外頭寒風刺骨就算了,連家裡也沒有溫暖。因為住的是老公寓,並沒有中央空調或是獨立暖氣機,而是整棟樓用貫穿的暖氣管統一供應,住戶無法自行調整溫度。我穿肉色羊毛背心,外面還套著帽T在房間裡皮皮挫,思索要不要請媽媽從台灣寄衛生褲過來。掙扎了很久,覺得像我這樣一個妙齡少女穿那種不入流的東西成何體統?萬一走在路上剛好有富二代想輕薄我,牛仔褲一脫反而讓他想到家鄉的外婆,那還有戲唱嗎?

我以為家裡像哈爾濱冰雕展會場般的室溫是正常現象,後來才知道這種舊公寓的暖氣其實都是過熱居多,房客因為無法控制溫度,還必須在大冬天開窗來降溫。有一天海蒂終於忍無可忍,帶了溫度計回家,才驚覺家裡只有華氏50度,約為攝氏10度。我甚至有一回在大半夜冷醒,摸了暖氣管,竟然是冰涼的。

於是我開始徹夜不歸。

聽起來好像很有搞頭似的,夜夜笙歌連家都不回,結果根本成天龜縮在學校圖書館。那陣子常常背著 Jansport 的大背包 (八年級生應該不知道那是瞎毀),裡面裝滿所有家當--- 電腦和書,一個人在教室和圖書館之間穿梭。不明就裡的人還以為我是多用功的學生,其實只是貪圖免費的暖氣。反正期末考將至,索性以圖書館為家,念書念累了,就趴在桌上或把兩三張椅子併起來躺著睡,隔天再直接去上課。眼尖的讀者是不是想問我到底有沒有刷牙洗澡?(不要問,很可怕。)

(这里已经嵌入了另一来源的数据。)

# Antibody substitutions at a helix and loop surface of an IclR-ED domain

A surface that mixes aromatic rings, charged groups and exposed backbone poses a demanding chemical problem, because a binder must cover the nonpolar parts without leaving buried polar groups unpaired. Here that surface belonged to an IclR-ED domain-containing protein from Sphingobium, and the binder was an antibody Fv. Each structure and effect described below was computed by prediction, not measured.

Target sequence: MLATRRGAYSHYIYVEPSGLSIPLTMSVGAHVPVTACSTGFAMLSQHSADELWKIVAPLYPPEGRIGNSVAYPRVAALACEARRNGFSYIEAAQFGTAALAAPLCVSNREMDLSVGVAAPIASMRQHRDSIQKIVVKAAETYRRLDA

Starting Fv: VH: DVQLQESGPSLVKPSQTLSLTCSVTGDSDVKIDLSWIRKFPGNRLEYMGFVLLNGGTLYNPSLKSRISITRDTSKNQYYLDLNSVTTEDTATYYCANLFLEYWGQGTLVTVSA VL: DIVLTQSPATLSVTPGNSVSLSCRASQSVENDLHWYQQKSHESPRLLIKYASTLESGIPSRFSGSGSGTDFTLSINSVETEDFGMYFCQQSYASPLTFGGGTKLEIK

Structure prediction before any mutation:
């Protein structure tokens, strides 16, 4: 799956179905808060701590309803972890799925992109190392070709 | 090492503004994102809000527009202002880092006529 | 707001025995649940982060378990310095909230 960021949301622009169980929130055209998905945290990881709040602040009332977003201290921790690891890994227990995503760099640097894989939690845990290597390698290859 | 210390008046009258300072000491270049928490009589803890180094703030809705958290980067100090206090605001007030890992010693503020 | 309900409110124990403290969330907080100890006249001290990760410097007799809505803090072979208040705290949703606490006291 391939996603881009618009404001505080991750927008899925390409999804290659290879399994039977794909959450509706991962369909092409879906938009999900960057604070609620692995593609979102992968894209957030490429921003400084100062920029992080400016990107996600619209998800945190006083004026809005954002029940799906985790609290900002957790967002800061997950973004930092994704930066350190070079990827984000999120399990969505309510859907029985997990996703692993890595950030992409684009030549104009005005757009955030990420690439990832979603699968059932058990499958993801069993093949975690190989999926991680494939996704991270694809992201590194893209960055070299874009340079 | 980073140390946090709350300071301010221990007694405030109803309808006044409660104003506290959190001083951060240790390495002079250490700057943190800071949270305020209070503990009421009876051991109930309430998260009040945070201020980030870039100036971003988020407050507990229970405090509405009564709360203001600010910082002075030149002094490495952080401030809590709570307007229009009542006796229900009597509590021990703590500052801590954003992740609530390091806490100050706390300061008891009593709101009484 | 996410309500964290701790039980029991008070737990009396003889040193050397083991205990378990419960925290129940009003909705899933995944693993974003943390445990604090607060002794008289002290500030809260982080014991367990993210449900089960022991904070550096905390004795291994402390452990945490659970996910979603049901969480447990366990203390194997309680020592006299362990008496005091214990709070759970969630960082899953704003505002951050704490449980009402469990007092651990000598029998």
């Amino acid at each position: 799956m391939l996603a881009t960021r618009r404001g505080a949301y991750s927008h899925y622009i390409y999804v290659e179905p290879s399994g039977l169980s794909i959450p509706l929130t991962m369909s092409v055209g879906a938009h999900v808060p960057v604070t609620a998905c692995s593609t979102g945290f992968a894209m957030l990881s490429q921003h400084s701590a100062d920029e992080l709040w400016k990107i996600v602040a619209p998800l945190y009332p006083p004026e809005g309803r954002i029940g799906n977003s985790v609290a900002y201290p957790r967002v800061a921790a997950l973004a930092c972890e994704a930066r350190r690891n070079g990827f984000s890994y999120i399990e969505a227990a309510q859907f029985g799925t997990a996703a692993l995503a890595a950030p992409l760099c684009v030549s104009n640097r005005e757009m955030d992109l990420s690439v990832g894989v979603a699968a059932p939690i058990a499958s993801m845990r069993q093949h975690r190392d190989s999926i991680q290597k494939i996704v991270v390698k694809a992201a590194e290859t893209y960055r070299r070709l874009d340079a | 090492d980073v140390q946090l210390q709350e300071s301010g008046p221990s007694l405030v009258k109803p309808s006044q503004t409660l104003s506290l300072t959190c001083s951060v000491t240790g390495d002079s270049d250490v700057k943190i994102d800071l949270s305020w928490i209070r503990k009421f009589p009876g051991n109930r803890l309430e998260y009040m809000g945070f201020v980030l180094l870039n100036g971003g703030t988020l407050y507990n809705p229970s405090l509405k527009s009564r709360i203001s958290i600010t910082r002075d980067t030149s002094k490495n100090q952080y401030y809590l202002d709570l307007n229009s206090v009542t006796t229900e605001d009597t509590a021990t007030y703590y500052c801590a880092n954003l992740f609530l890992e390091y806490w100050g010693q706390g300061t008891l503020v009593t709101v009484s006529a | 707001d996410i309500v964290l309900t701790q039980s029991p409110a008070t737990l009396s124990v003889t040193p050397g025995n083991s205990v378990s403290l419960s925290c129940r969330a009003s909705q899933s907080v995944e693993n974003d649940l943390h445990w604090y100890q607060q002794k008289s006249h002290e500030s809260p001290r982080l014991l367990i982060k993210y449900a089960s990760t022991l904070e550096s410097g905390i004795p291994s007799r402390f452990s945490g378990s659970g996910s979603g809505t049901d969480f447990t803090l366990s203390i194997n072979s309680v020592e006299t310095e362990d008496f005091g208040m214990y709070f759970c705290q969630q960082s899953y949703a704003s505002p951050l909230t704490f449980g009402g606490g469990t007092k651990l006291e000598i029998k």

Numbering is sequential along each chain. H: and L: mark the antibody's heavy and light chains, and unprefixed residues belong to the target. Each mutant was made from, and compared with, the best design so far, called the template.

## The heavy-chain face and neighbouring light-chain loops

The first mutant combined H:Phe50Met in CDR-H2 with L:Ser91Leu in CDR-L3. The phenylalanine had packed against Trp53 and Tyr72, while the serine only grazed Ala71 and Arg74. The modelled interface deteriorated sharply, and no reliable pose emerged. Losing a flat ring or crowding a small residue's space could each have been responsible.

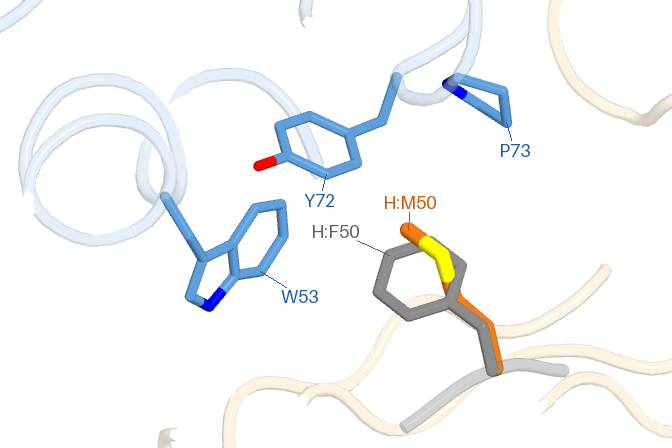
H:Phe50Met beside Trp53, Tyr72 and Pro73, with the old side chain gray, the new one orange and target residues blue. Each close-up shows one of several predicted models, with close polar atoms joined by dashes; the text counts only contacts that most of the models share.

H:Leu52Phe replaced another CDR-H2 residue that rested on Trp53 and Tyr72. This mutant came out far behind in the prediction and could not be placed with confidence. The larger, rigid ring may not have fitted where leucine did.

當時不曉得可以打給311檢舉,直接跟房東反應了幾次以後,情況有好轉。後來他經常打來問我有沒有暖氣、夠不夠熱,聊開了還約我去吃飯,我正值期末實在沒時間,拒絕了幾次之後他也不自討沒趣了。不然拎杯可能就有機會變成包租婆,不是現在的黃臉婆。

在這之前我從沒覺得自己處境淒涼,直到從倫敦一個人旅行回來。

飛機在聖誕節當天晚上抵達甘迺迪機場,坐地鐵回到市區已經是午夜。我在一家巴基斯坦人開的雜貨店 (也是附近唯一一家有開的店) 買了一碗韓國泡麵,回到住處,室友都去過節了。我把全部的燈都打開,音樂放得很大聲,燒了一壺開水,把剛剛買的麵泡來吃,電腦傳來陳綺貞的「旅行的意義」。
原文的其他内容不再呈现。